I miss them every day. But that is not the biggest hole I feel in my heart. I ache for the terrible inequities of the virus, and the toll it is taking on Native people and other people of color.

Two days ago, in this heartbreaking article in Scientific American–Corona Virus is Attacking the Navajo ‘because We Have Built the Perfect Human for It to Invade‘” –traditional Diné storyteller Sunny Dooley relates the crisis in the Navajo Nation and the spiritual, physical and economic travesties that underly it.

A few excerpts:

When a family member dies, we the Diné, whom Spanish conquistadors named the Navajo, send a notice to our local radio station so that everyone in the community can know. Usually the reading of the death notices—the names of those who have passed on, their ages, where they lived and the names of their matrilineal and patrilineal clans—takes no more than five minutes. It used to be very rare to hear about young people dying. But this past week, I listened to 45 minutes of death notices on KGAK Radio AM 1330. The ages ranged from 26 to 89, with most of the dead having been in their 30s, 40s or 50s….

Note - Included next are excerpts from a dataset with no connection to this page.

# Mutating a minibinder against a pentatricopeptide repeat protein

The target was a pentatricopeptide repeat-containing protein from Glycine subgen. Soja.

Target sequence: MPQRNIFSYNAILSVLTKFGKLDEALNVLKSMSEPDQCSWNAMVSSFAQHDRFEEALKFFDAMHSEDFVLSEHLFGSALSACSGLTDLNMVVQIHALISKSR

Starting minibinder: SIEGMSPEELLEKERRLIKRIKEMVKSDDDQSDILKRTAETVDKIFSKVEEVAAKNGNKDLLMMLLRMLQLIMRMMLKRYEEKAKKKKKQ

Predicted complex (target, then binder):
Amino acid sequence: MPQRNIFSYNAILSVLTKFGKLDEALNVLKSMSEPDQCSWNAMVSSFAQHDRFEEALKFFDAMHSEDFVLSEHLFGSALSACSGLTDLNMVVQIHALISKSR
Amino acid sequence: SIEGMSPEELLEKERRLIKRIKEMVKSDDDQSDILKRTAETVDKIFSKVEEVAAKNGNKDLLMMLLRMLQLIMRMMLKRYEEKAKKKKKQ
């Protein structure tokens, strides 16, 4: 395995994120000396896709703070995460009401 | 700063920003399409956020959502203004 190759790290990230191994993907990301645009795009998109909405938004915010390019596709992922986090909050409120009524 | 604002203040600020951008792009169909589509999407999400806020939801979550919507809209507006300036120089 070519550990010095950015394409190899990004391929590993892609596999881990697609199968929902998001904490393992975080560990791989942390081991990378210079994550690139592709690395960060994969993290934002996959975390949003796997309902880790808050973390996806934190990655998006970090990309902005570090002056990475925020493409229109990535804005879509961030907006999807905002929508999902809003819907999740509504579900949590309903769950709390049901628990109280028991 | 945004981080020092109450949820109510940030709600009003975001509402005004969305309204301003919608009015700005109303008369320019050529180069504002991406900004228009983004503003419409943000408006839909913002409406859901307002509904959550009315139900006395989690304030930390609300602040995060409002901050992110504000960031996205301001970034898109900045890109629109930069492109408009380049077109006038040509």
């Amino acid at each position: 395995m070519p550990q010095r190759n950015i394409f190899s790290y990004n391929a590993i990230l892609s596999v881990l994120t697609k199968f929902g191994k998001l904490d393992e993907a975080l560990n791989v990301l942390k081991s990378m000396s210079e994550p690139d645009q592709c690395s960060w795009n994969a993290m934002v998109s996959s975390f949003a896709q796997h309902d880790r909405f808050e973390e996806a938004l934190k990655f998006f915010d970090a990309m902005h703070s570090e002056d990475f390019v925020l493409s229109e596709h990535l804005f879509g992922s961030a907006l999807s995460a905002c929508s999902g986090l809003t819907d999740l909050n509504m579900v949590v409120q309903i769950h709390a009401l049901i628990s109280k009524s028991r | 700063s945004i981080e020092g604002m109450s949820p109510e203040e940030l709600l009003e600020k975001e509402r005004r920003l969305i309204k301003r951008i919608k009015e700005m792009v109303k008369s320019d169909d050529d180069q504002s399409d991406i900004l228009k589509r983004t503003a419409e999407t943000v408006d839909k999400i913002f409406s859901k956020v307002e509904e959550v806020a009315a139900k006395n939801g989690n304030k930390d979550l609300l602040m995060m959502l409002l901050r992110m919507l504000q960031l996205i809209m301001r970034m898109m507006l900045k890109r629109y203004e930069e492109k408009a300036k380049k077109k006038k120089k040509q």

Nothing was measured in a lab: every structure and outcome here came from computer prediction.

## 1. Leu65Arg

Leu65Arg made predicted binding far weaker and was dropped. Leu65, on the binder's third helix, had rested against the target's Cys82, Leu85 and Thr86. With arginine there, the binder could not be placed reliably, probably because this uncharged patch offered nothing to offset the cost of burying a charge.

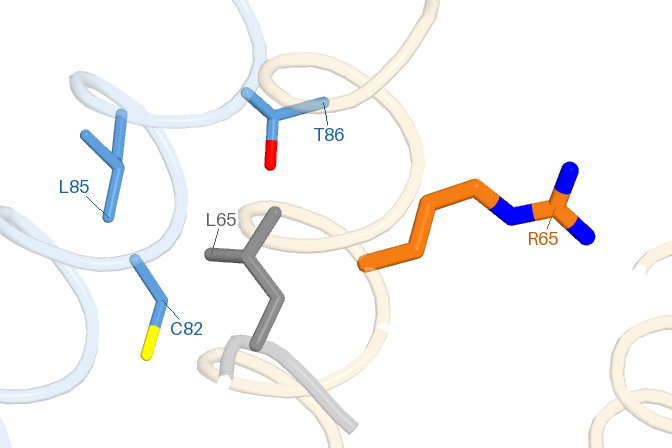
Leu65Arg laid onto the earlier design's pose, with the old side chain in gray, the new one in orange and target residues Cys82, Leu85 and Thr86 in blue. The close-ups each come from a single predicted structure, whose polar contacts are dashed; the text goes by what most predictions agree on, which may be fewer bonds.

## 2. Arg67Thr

When your spiritual practice is based on the land you’re living on, and you’re being herded away from what somebody else would call her temple, or mosque, or church, or cathedral—that’s the first place your spirituality is attacked….

COVID is revealing what happens when you displace a people from their roots. Take a Diné teenager. She can dress Navajo, but she has no language or culture or belief system that tells her what it means to be Diné. Her grandmother was taken away at the age of five to a BIA (Bureau of Indian Affairs) boarding school and kept there until she was 18. At school, they taught her that her culture and her spiritual practice were of the devil and that she needed to completely deny them. Her language was not valid: “You have a Navajo accent; you must speak English more perfectly.” Same happened to her mother. Our languages were lost, the culture and traditional practices were gone. That was also when spankings and beatings entered Diné culture. Those kids endured those horrible ways of being disciplined in the BIA schools, and that became how they disciplined their own children…..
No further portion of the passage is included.